What you will do — With the pictures omitted, print exactly the lines below, from the one containing "Q: Asn1, at" through the one containing "## 1. Met7Glu + Tyr75Met", and nothing else.

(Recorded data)

■ ■ ■ ■ ■

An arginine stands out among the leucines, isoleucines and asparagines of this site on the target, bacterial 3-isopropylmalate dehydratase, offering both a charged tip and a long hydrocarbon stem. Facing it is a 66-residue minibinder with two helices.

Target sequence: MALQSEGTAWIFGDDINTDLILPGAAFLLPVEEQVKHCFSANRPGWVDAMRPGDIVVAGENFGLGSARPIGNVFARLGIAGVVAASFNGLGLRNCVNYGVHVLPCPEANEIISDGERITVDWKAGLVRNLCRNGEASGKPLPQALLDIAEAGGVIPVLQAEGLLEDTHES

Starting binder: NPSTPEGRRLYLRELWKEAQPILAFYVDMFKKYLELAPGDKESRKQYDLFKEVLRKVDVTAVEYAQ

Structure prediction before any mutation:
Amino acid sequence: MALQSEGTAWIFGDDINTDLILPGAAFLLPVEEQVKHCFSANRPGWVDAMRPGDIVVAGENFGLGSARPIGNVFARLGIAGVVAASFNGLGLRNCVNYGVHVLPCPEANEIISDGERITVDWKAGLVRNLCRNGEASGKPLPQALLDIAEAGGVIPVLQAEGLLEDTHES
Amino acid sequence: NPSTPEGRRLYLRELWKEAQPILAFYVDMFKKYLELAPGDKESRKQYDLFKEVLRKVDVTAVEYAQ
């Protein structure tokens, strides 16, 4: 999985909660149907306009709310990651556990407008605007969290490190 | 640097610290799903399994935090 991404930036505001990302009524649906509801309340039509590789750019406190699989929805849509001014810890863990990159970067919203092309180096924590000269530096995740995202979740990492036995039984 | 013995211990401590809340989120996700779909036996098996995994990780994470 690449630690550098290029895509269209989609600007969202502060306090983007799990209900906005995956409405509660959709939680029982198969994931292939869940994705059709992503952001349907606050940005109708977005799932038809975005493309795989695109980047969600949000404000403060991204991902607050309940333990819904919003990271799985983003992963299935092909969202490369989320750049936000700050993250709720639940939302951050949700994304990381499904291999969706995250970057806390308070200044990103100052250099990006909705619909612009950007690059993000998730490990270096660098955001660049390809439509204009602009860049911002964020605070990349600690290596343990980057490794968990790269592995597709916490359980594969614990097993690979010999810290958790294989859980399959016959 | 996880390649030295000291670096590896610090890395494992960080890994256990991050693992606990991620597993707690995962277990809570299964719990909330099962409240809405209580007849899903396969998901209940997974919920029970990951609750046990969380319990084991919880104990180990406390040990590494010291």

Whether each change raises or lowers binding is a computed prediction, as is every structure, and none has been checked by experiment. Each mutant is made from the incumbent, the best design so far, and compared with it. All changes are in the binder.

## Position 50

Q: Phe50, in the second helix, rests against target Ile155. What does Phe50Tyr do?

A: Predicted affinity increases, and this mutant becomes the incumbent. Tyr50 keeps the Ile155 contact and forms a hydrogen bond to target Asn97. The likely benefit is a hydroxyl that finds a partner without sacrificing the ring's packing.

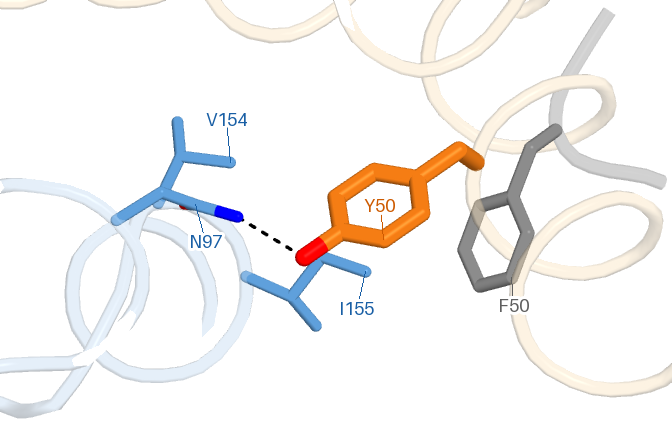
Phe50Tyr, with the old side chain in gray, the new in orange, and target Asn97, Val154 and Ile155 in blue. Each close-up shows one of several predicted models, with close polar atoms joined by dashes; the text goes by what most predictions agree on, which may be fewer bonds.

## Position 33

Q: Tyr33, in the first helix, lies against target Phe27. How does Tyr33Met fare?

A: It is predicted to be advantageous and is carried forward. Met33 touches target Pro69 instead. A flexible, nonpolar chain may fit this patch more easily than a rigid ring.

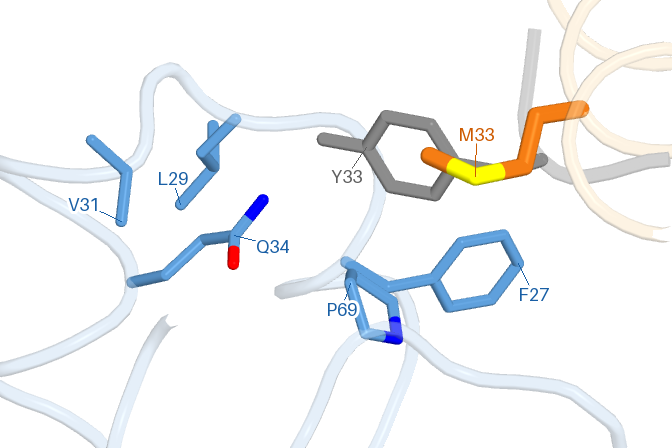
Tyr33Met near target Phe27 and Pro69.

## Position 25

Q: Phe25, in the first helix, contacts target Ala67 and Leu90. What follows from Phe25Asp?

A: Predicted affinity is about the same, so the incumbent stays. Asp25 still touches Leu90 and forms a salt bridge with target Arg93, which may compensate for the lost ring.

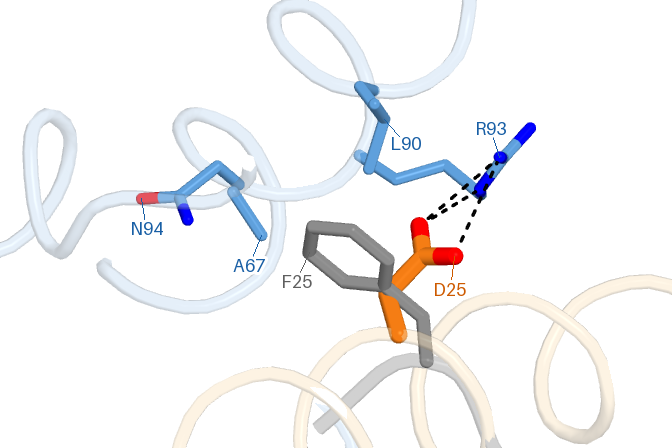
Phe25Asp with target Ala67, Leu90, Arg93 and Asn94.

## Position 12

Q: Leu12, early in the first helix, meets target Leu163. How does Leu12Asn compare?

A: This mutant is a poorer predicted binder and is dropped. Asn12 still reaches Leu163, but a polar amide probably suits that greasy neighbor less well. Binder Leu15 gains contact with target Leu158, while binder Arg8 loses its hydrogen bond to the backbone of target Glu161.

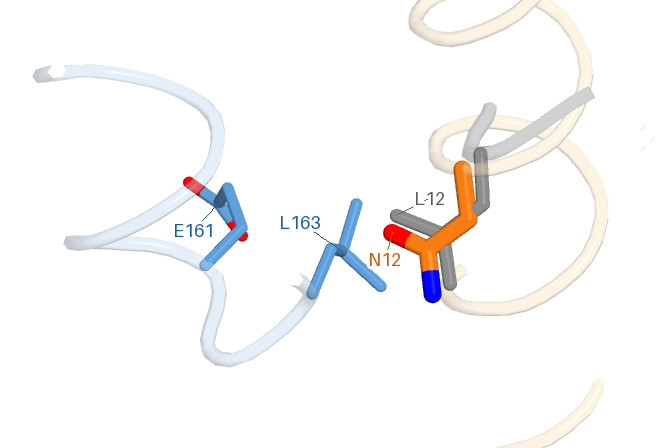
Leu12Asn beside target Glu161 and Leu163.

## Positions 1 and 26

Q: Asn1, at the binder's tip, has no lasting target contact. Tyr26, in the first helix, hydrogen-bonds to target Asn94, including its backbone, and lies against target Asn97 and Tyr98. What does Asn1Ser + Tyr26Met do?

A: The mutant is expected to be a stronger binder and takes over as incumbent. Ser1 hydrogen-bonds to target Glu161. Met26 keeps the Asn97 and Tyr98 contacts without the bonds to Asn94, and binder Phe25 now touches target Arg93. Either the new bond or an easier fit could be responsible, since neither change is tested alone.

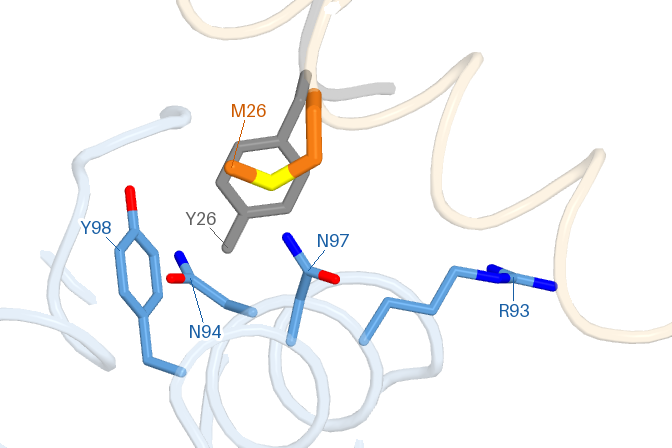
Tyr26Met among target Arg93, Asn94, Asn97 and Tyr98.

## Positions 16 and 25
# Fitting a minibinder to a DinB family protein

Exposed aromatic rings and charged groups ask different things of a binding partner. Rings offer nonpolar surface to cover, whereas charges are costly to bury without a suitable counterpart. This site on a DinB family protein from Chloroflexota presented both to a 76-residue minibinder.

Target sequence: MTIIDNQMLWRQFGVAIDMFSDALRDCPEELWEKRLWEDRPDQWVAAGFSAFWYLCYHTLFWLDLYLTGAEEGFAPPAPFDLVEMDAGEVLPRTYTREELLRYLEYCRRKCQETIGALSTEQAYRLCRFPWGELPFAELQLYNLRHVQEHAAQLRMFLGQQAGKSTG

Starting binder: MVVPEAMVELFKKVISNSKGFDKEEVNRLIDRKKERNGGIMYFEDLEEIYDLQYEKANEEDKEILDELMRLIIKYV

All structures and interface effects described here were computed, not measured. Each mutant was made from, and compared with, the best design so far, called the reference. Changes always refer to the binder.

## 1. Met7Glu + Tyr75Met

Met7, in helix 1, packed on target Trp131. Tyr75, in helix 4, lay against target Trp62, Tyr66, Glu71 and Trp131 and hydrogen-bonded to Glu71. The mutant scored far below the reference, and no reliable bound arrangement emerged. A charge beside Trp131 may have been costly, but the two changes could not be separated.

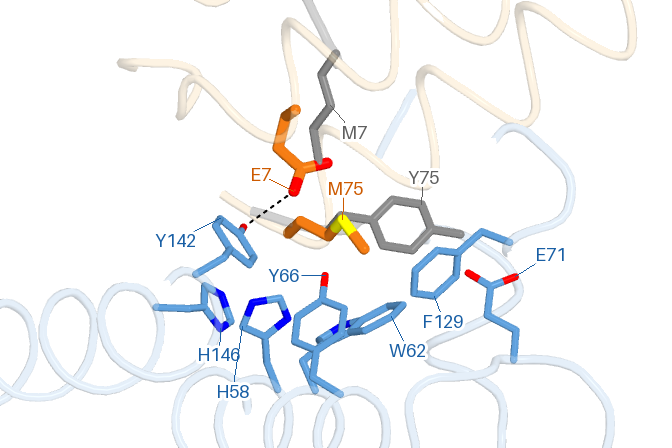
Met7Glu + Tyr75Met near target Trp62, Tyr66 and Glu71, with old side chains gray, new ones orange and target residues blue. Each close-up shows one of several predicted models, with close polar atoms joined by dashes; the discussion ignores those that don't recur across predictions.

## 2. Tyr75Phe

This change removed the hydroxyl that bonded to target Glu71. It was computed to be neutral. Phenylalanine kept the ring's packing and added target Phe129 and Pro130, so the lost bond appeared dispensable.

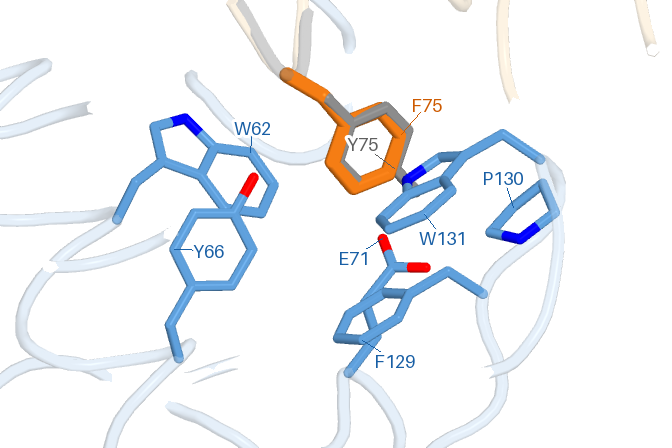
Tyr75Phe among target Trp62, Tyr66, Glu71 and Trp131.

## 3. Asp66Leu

■ ■ ■ ■ ■

Task result —
Q: Asn1, at the binder's tip, has no lasting target contact. Tyr26, in the first helix, hydrogen-bonds to target Asn94, including its backbone, and lies against target Asn97 and Tyr98. What does Asn1Ser + Tyr26Met do?

A: The mutant is expected to be a stronger binder and takes over as incumbent. Ser1 hydrogen-bonds to target Glu161. Met26 keeps the Asn97 and Tyr98 contacts without the bonds to Asn94, and binder Phe25 now touches target Arg93. Either the new bond or an easier fit could be responsible, since neither change is tested alone.

Tyr26Met among target Arg93, Asn94, Asn97 and Tyr98.

## Positions 16 and 25
# Fitting a minibinder to a DinB family protein

Exposed aromatic rings and charged groups ask different things of a binding partner. Rings offer nonpolar surface to cover, whereas charges are costly to bury without a suitable counterpart. This site on a DinB family protein from Chloroflexota presented both to a 76-residue minibinder.

Target sequence: MTIIDNQMLWRQFGVAIDMFSDALRDCPEELWEKRLWEDRPDQWVAAGFSAFWYLCYHTLFWLDLYLTGAEEGFAPPAPFDLVEMDAGEVLPRTYTREELLRYLEYCRRKCQETIGALSTEQAYRLCRFPWGELPFAELQLYNLRHVQEHAAQLRMFLGQQAGKSTG

Starting binder: MVVPEAMVELFKKVISNSKGFDKEEVNRLIDRKKERNGGIMYFEDLEEIYDLQYEKANEEDKEILDELMRLIIKYV

All structures and interface effects described here were computed, not measured. Each mutant was made from, and compared with, the best design so far, called the reference. Changes always refer to the binder.

## 1. Met7Glu + Tyr75Met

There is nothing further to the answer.